Radboud Institute for Molecular Life Sciences, Radboud University Medical Center, Nijmegen, The Netherlands.
Microbiol Spectr. 2023 Feb 13;11(2):e0023123. doi: 10.1128/spectrum.00231-23.
During the coronavirus disease 2019 (COVID-19) pandemic, large differences in susceptibility and mortality due to severe acute respiratory syndrome coronavirus 2 (SARS-CoV-2) infection have been reported between populations in Europe and South Asia. While both host and environmental factors (including Mycobacterium bovis BCG vaccination) have been proposed to explain this, the potential biological substrate of these differences is unknown. We purified peripheral blood mononuclear cells from individuals living in India and the Netherlands at baseline and 10 to 12 weeks after BCG vaccination. We compared chromatin accessibility between the two populations at baseline, as well as gene transcription profiles and cytokine production capacities upon stimulation. The chromatin accessibility of genes important for adaptive immunity was higher in the Indians than in the Europeans, while the latter had more accessible chromatin regions in genes of the innate immune system. At the transcriptional level, we observed that the Indian volunteers displayed a more tolerant immune response to stimulation, in contrast to a more exaggerated response in the Europeans. BCG vaccination strengthened the tolerance program in the Indians but not in the Europeans. These differences may partly explain the different impact of COVID-19 on the two populations. In this study, we assessed the differences in immune responses in individuals from India and Europe. This aspect is of great relevance, because of the described differences in morbidity and mortality between India and Europe during the pandemic. We found a significant difference in chromatin accessibility in immune cells from the two populations, followed by a more balanced and effective response in individuals from India. These exciting findings represent a very important piece of the puzzle for understanding the COVID-19 pandemic at a global level.
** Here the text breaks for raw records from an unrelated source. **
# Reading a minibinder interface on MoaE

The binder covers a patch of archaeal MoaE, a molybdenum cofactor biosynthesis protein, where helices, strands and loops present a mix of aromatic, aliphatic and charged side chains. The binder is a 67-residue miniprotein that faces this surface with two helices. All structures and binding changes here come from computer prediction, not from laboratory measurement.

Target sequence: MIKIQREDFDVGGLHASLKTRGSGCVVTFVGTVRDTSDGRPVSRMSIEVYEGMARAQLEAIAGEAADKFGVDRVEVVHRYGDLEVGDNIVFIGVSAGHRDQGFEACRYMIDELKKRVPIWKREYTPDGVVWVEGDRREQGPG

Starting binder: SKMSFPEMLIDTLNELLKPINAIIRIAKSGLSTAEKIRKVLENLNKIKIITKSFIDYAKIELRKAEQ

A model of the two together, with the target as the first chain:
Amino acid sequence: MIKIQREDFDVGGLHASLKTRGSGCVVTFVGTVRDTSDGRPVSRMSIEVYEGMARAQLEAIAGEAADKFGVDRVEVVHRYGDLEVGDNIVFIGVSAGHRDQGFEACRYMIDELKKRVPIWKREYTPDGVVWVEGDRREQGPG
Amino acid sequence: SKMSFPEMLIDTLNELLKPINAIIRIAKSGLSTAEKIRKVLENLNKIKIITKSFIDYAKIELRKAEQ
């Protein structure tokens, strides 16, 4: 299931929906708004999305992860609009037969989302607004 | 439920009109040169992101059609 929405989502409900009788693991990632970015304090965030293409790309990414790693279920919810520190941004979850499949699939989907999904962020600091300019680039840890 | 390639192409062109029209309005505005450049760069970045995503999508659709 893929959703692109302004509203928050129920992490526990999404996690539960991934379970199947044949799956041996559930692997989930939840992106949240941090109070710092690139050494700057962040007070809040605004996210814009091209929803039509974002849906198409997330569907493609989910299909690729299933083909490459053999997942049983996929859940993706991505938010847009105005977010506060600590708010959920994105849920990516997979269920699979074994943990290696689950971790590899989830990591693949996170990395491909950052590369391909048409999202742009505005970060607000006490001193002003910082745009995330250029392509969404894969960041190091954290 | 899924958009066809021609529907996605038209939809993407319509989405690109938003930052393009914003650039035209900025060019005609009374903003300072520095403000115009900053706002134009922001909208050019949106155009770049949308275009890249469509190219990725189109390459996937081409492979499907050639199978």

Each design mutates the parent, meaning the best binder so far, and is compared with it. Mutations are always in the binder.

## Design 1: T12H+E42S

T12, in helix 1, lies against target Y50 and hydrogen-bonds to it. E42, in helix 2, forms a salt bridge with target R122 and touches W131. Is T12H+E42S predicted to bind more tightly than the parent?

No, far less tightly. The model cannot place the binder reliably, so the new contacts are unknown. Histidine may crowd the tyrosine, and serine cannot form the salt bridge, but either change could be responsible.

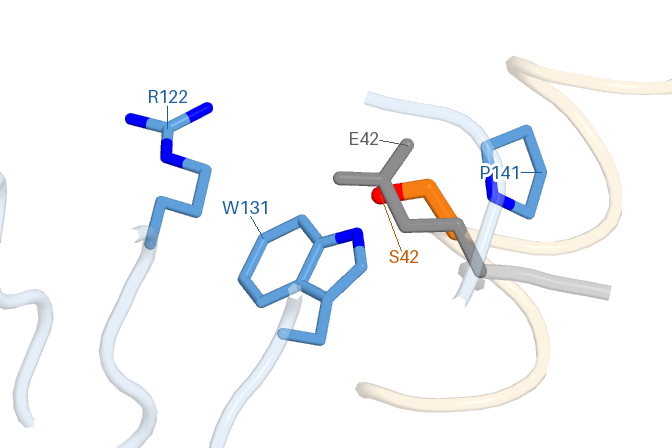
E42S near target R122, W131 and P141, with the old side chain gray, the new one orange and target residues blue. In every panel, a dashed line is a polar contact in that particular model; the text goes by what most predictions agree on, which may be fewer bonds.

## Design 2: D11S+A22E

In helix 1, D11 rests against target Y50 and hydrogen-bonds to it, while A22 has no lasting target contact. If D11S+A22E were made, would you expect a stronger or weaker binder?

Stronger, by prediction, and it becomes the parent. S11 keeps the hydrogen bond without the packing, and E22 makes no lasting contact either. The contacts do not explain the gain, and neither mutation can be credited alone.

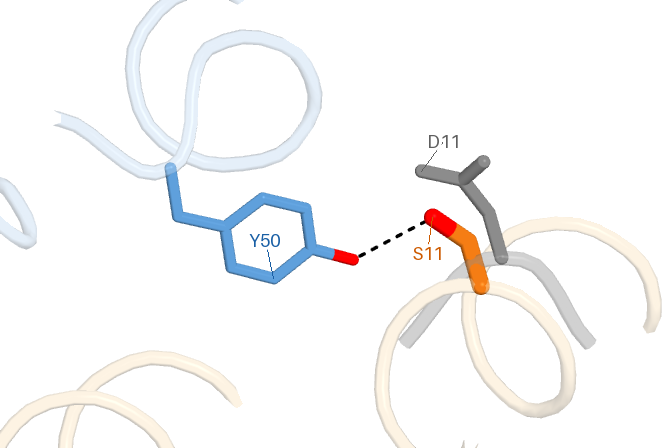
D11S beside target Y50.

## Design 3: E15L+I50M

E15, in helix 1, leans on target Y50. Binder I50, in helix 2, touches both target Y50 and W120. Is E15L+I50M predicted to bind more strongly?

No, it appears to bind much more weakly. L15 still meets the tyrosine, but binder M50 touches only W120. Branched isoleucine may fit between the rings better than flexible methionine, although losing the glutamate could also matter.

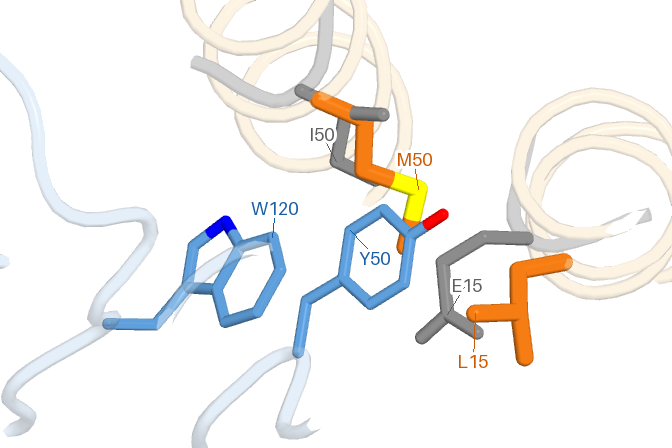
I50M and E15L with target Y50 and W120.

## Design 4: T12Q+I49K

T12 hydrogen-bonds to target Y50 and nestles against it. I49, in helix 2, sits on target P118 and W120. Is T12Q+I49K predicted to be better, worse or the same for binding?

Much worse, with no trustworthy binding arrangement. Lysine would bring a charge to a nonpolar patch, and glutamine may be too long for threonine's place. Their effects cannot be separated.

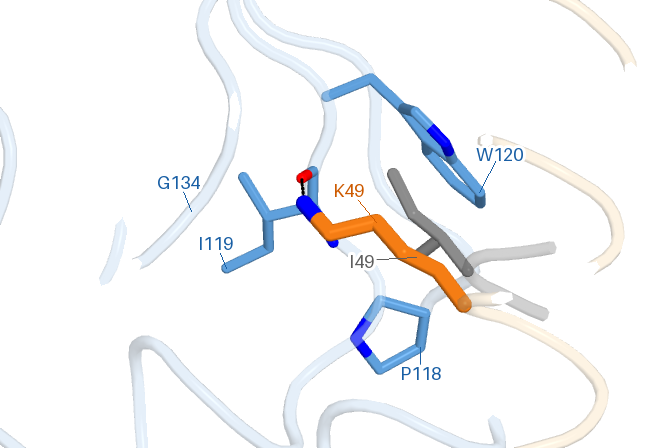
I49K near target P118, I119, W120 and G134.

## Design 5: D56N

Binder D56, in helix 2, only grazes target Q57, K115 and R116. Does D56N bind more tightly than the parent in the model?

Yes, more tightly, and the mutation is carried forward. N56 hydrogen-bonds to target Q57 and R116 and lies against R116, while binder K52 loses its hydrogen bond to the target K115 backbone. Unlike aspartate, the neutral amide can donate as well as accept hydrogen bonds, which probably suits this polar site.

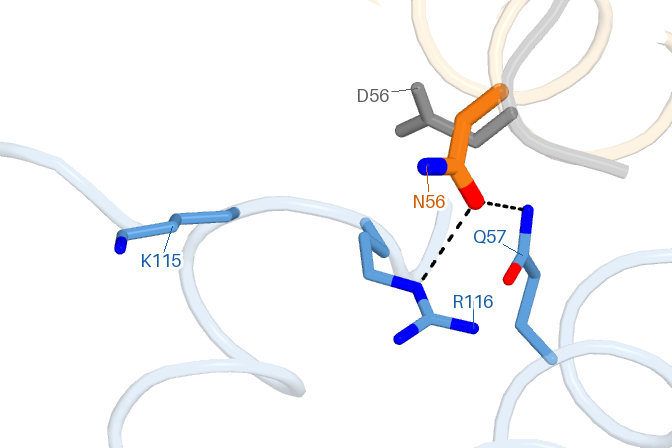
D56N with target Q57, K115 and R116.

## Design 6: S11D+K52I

在2019年冠状病毒病(COVID-19)大流行期间,有报道称欧洲和南亚人群在感染严重急性呼吸综合征冠状病毒2(SARS-CoV-2)后的易感性和死亡率存在巨大差异。虽然宿主和环境因素(包括卡介苗接种)都被认为可以解释这种差异,但其潜在的生物学基础尚不清楚。我们在基线时以及卡介苗接种后10至12周,从生活在印度和荷兰的个体中纯化外周血单核细胞。我们比较了两个群体在基线时的染色质可及性,以及刺激后的基因转录谱和细胞因子产生能力。对适应性免疫重要的基因的染色质可及性在印度人中高于欧洲人,而后者在先天免疫系统基因中有更多可及的染色质区域。在转录水平上,我们观察到印度志愿者对刺激表现出更耐受的免疫反应,而欧洲人的反应则更为夸张。卡介苗接种增强了印度人的耐受程序,但在欧洲人中没有。这些差异可能部分解释了COVID-19对这两个人群的不同影响。在这项研究中,我们评估了来自印度和欧洲的个体在免疫反应上的差异。这一方面具有重要意义,因为在大流行期间印度和欧洲在发病率和死亡率方面存在上述差异。我们发现这两个人群的免疫细胞在染色质可及性方面存在显著差异,随后印度个体的反应更为平衡和有效。这些令人兴奋的发现是在全球层面理解COVID-19大流行这一难题中非常重要的一部分。